From the line with "Trial 1. The" through the line with "Trial 2. Arg78→Lys", repeat the entries verbatim, both end lines included, and add nothing.

BEGIN Input

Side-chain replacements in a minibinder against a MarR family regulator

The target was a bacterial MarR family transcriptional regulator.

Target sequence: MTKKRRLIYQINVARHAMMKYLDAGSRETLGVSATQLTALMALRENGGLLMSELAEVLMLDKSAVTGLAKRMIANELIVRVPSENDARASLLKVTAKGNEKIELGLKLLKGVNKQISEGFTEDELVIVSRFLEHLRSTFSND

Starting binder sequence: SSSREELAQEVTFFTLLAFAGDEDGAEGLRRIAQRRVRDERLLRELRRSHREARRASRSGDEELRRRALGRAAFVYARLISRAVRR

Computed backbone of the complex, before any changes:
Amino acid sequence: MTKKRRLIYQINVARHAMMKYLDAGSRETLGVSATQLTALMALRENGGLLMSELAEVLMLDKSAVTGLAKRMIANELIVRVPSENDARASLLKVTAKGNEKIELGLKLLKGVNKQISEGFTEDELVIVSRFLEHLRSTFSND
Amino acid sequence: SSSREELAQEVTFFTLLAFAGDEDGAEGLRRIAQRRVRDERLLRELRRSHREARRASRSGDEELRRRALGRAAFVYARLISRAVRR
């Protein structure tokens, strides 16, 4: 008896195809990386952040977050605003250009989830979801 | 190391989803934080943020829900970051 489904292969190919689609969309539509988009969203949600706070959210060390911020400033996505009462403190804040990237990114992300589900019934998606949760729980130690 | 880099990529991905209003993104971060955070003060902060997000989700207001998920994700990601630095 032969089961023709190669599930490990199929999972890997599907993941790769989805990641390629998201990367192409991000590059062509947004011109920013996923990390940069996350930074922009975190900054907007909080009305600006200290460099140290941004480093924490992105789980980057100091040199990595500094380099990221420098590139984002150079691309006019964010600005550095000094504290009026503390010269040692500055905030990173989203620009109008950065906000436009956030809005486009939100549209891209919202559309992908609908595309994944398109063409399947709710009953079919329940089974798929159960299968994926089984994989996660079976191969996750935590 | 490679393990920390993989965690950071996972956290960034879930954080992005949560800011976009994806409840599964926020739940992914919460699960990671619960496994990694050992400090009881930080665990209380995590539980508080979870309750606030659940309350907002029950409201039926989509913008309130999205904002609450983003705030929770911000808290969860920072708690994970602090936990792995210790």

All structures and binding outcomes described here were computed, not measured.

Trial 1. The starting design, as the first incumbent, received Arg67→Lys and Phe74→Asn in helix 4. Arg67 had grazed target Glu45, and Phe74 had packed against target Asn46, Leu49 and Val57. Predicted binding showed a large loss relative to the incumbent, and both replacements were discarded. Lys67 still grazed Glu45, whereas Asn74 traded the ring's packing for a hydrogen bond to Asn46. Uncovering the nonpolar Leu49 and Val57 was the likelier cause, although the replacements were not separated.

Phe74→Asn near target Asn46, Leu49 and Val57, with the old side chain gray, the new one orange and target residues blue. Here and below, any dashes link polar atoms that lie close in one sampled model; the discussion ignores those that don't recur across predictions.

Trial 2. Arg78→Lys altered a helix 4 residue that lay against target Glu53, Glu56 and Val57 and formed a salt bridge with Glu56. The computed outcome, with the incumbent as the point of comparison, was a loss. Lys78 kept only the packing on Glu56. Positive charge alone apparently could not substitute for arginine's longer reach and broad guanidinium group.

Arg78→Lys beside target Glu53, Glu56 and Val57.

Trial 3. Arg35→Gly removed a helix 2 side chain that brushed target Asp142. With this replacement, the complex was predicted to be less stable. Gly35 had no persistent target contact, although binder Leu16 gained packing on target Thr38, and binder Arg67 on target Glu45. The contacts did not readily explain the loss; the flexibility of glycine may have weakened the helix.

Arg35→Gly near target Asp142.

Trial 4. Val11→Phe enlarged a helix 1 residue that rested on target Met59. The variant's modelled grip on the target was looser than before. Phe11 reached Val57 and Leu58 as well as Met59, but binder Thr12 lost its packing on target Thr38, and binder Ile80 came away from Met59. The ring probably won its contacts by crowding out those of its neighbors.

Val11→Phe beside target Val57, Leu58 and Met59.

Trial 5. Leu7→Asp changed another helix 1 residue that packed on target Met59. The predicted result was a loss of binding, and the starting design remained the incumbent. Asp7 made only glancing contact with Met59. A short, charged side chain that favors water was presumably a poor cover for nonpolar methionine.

END Input

-- Reply to the exercise --
Trial 1. The starting design, as the first incumbent, received Arg67→Lys and Phe74→Asn in helix 4. Arg67 had grazed target Glu45, and Phe74 had packed against target Asn46, Leu49 and Val57. Predicted binding showed a large loss relative to the incumbent, and both replacements were discarded. Lys67 still grazed Glu45, whereas Asn74 traded the ring's packing for a hydrogen bond to Asn46. Uncovering the nonpolar Leu49 and Val57 was the likelier cause, although the replacements were not separated.

Phe74→Asn near target Asn46, Leu49 and Val57, with the old side chain gray, the new one orange and target residues blue. Here and below, any dashes link polar atoms that lie close in one sampled model; the discussion ignores those that don't recur across predictions.

Trial 2. Arg78→Lys altered a helix 4 residue that lay against target Glu53, Glu56 and Val57 and formed a salt bridge with Glu56. The computed outcome, with the incumbent as the point of comparison, was a loss. Lys78 kept only the packing on Glu56. Positive charge alone apparently could not substitute for arginine's longer reach and broad guanidinium group.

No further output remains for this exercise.